[[ EXTRACTED INFORMATION, beginning ]]

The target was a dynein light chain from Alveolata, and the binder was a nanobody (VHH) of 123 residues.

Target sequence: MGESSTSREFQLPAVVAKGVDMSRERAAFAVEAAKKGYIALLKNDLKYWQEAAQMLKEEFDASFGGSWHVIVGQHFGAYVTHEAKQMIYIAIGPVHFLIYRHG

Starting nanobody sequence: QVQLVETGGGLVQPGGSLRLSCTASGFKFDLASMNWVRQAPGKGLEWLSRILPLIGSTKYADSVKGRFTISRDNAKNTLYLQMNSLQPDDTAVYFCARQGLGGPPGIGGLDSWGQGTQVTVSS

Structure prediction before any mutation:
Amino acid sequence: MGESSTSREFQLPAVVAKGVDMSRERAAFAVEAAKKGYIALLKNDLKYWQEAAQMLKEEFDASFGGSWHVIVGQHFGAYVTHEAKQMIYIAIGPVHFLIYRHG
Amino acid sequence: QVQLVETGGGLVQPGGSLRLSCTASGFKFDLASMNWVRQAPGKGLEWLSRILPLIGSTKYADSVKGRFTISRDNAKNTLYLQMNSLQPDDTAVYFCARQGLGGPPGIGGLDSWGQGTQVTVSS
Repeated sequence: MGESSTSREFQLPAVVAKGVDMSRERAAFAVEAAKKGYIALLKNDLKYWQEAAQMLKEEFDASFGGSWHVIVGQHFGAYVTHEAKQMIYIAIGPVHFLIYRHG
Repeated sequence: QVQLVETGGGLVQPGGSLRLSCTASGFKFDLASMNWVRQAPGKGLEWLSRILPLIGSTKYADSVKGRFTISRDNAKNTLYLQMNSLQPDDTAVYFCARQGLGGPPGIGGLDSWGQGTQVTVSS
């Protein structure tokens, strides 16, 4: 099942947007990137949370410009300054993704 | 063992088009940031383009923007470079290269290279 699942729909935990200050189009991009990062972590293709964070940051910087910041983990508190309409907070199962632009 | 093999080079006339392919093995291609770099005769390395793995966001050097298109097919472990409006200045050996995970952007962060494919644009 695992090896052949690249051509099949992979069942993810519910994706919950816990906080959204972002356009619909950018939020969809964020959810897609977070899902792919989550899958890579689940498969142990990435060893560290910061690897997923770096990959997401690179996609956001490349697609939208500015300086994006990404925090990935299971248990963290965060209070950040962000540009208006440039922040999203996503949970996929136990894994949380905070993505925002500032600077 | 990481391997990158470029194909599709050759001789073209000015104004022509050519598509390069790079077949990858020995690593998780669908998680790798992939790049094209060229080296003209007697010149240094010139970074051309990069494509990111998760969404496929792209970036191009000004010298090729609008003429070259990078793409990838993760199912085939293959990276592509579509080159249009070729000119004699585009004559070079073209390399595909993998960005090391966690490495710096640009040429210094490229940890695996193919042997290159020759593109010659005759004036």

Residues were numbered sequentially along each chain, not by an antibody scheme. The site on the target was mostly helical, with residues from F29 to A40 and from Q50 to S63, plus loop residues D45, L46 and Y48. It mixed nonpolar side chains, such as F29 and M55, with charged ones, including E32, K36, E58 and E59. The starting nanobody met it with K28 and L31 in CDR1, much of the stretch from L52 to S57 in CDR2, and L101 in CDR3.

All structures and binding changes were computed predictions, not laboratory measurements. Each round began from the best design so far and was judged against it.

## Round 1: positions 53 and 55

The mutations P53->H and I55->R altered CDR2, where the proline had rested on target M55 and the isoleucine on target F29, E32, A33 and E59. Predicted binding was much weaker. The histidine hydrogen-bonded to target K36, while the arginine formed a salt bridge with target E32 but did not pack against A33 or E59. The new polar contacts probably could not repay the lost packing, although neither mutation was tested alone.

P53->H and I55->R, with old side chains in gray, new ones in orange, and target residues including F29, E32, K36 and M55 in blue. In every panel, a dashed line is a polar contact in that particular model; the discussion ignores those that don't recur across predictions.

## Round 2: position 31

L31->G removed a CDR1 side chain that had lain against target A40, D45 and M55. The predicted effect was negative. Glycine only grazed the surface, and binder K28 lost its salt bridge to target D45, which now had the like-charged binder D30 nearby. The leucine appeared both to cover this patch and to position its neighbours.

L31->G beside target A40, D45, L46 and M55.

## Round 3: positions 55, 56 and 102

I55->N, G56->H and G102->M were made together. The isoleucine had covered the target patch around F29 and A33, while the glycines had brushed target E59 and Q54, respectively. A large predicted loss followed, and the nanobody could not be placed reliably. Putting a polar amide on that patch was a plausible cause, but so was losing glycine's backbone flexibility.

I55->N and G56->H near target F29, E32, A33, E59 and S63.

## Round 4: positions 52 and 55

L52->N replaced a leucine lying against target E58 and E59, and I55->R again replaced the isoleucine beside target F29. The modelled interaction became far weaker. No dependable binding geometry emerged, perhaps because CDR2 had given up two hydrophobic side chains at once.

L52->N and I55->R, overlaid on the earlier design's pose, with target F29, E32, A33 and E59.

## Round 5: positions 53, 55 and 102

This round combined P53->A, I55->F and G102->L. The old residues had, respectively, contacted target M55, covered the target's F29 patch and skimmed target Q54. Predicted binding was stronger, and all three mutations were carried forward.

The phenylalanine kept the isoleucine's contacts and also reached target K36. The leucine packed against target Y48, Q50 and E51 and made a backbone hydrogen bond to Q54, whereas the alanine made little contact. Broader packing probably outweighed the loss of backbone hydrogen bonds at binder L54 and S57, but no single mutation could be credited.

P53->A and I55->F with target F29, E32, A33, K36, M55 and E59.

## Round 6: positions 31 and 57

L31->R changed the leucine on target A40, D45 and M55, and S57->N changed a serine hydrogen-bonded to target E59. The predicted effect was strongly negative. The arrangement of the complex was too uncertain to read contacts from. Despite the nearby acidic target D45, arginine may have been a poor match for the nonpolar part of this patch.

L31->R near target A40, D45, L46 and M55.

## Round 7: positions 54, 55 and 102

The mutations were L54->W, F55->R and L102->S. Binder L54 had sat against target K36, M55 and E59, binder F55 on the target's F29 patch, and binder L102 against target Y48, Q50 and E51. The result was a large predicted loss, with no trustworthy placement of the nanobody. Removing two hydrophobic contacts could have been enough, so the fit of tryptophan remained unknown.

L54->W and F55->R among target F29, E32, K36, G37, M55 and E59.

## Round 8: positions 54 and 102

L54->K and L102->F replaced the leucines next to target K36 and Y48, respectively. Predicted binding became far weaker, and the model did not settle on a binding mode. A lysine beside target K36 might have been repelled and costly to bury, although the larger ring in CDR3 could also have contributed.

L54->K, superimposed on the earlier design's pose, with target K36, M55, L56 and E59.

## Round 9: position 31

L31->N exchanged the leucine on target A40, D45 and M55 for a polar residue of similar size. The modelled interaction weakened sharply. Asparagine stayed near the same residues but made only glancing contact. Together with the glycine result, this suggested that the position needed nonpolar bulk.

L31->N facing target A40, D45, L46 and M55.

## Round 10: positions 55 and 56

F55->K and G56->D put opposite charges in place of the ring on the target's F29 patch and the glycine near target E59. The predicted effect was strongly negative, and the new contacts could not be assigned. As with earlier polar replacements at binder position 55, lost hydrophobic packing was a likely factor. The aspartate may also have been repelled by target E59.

[[ EXTRACTED INFORMATION, end ]]

== EXERCISE DIRECTIONS ==
Exactly the lines above from the one with "Residues were numbered" to the one with "## Round 1: positions 53 and 55", both included, are to be quoted; leave the rest out.

== OUTPUT OF THE TASK ==
Residues were numbered sequentially along each chain, not by an antibody scheme. The site on the target was mostly helical, with residues from F29 to A40 and from Q50 to S63, plus loop residues D45, L46 and Y48. It mixed nonpolar side chains, such as F29 and M55, with charged ones, including E32, K36, E58 and E59. The starting nanobody met it with K28 and L31 in CDR1, much of the stretch from L52 to S57 in CDR2, and L101 in CDR3.

All structures and binding changes were computed predictions, not laboratory measurements. Each round began from the best design so far and was judged against it.

## Round 1: positions 53 and 55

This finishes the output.